• EXERCISE REQUIREMENTS: Only the lines below from the one containing "Round 2. The" through the one containing "R10V with target" belong in the answer, repeated exactly and without pictures.
+++
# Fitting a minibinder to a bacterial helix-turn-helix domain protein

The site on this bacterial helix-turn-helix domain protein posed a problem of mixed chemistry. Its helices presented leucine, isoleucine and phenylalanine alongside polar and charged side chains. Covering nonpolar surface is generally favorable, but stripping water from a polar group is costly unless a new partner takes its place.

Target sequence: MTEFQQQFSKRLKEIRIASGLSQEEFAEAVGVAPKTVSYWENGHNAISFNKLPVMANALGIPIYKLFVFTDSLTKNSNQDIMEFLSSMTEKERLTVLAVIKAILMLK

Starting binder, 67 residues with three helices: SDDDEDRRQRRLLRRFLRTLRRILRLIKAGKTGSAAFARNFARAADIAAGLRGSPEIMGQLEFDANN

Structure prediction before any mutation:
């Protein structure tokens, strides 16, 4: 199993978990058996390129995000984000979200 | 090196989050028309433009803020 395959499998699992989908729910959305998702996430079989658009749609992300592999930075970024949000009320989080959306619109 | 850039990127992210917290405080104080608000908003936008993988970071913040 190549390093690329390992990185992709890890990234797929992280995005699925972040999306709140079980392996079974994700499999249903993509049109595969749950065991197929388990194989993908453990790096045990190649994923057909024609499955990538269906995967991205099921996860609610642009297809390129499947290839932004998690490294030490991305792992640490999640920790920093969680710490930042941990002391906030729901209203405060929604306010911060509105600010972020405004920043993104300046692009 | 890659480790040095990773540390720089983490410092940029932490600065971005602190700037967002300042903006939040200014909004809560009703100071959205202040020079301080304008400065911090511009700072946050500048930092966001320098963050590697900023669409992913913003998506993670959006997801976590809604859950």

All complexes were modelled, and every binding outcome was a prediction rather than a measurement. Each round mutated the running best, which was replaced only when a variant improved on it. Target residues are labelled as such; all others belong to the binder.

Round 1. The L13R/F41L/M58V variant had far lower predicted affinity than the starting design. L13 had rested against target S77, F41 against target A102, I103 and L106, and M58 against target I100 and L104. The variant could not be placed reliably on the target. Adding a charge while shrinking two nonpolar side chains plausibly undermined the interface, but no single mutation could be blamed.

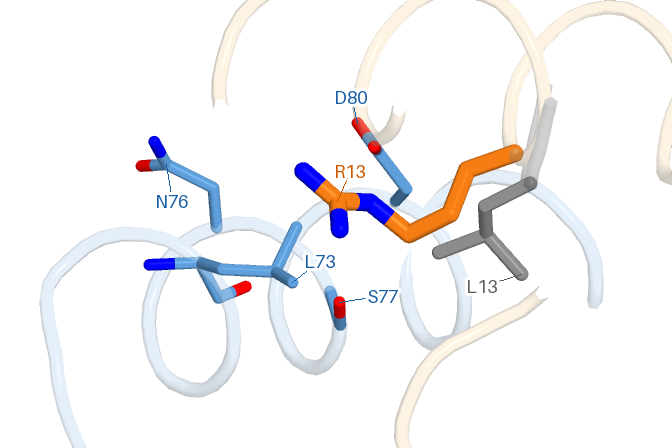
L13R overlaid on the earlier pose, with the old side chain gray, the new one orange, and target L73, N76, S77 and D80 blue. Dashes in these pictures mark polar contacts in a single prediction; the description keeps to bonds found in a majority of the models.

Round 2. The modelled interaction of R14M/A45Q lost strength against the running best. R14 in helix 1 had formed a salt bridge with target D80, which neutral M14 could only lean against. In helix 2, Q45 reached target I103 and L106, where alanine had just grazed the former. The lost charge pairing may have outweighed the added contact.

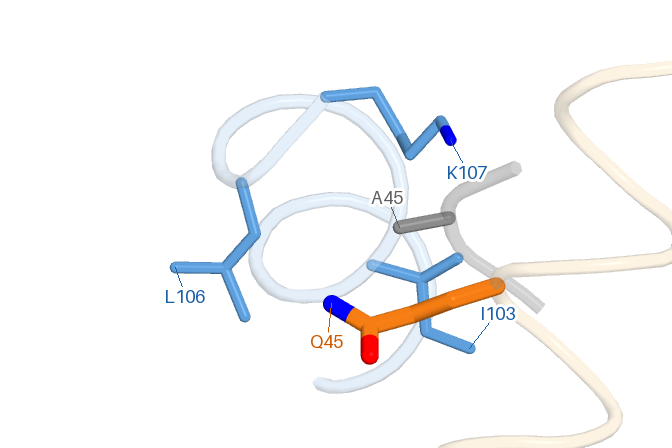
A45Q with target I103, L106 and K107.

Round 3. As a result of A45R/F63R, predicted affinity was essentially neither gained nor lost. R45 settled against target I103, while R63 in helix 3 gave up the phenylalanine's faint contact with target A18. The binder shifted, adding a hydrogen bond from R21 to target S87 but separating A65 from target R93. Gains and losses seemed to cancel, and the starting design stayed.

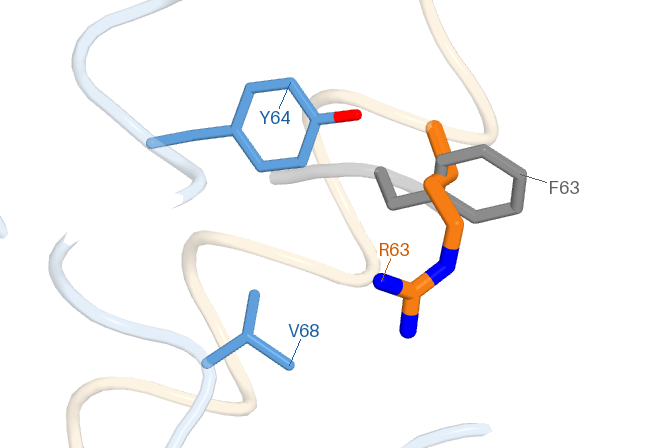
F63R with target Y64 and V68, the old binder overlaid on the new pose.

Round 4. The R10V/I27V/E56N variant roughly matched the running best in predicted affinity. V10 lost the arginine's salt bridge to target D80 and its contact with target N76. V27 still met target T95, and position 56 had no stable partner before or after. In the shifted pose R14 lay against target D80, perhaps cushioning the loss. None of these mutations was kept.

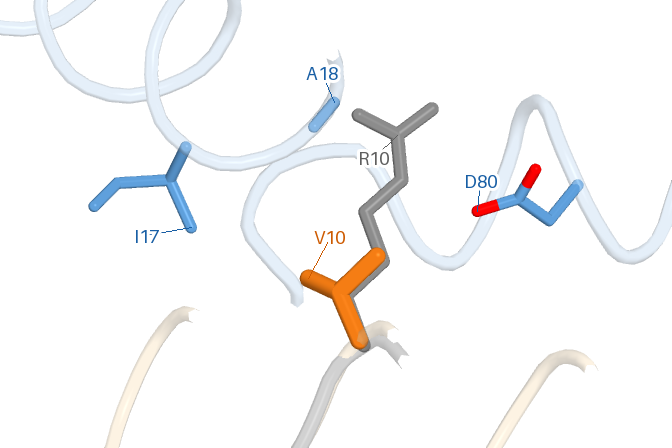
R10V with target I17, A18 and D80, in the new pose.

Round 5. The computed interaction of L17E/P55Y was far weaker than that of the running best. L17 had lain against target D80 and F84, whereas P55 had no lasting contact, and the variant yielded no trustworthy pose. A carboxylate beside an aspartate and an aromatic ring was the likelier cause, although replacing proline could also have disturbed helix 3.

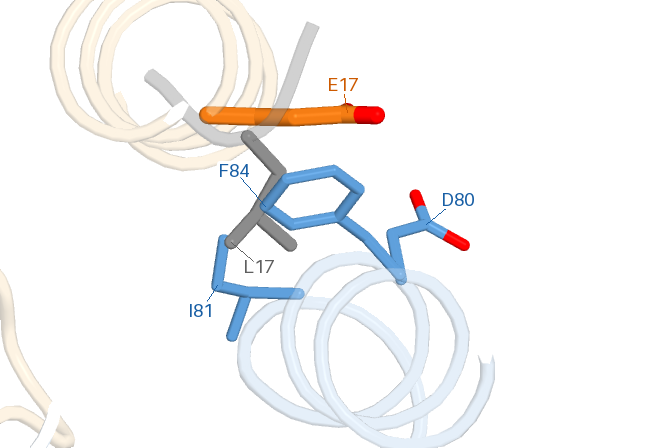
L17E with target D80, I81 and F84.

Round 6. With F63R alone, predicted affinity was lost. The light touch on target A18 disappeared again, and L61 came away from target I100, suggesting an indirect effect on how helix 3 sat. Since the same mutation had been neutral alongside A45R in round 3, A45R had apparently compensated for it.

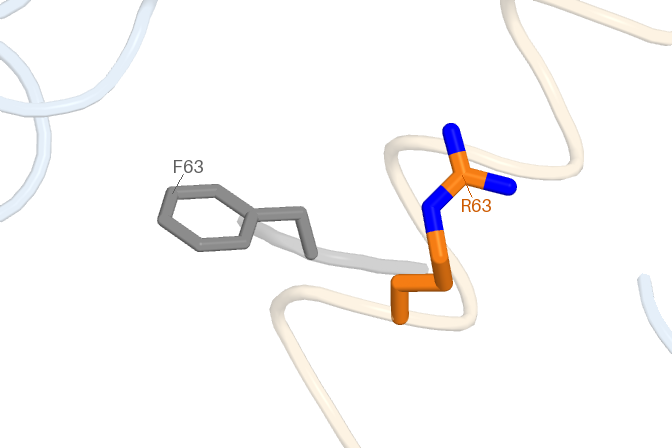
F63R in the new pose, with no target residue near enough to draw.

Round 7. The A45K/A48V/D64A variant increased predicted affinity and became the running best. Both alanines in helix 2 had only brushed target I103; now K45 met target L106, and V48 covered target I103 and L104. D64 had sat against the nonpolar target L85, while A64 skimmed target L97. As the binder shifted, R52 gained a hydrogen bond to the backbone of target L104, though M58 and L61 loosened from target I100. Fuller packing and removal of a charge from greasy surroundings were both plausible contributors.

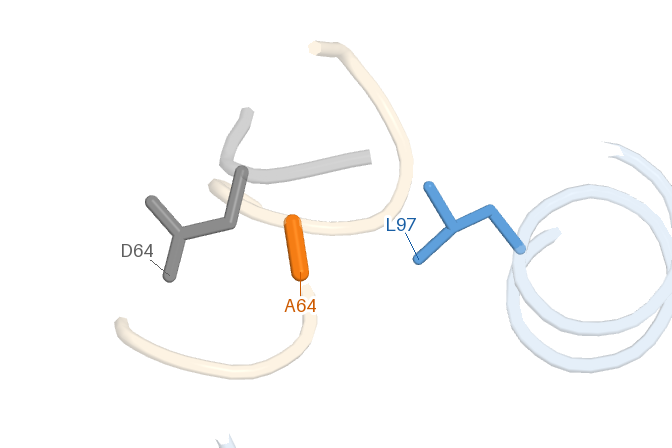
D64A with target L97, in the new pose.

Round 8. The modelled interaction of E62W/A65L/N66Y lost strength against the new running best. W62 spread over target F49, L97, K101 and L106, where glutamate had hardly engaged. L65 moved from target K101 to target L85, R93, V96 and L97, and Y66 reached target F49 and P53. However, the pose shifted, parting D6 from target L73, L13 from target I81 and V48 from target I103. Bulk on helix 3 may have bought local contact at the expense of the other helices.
+++
• REPLY TO THE TASK:
Round 2. The modelled interaction of R14M/A45Q lost strength against the running best. R14 in helix 1 had formed a salt bridge with target D80, which neutral M14 could only lean against. In helix 2, Q45 reached target I103 and L106, where alanine had just grazed the former. The lost charge pairing may have outweighed the added contact.

A45Q with target I103, L106 and K107.

Round 3. As a result of A45R/F63R, predicted affinity was essentially neither gained nor lost. R45 settled against target I103, while R63 in helix 3 gave up the phenylalanine's faint contact with target A18. The binder shifted, adding a hydrogen bond from R21 to target S87 but separating A65 from target R93. Gains and losses seemed to cancel, and the starting design stayed.

F63R with target Y64 and V68, the old binder overlaid on the new pose.

Round 4. The R10V/I27V/E56N variant roughly matched the running best in predicted affinity. V10 lost the arginine's salt bridge to target D80 and its contact with target N76. V27 still met target T95, and position 56 had no stable partner before or after. In the shifted pose R14 lay against target D80, perhaps cushioning the loss. None of these mutations was kept.

R10V with target I17, A18 and D80, in the new pose.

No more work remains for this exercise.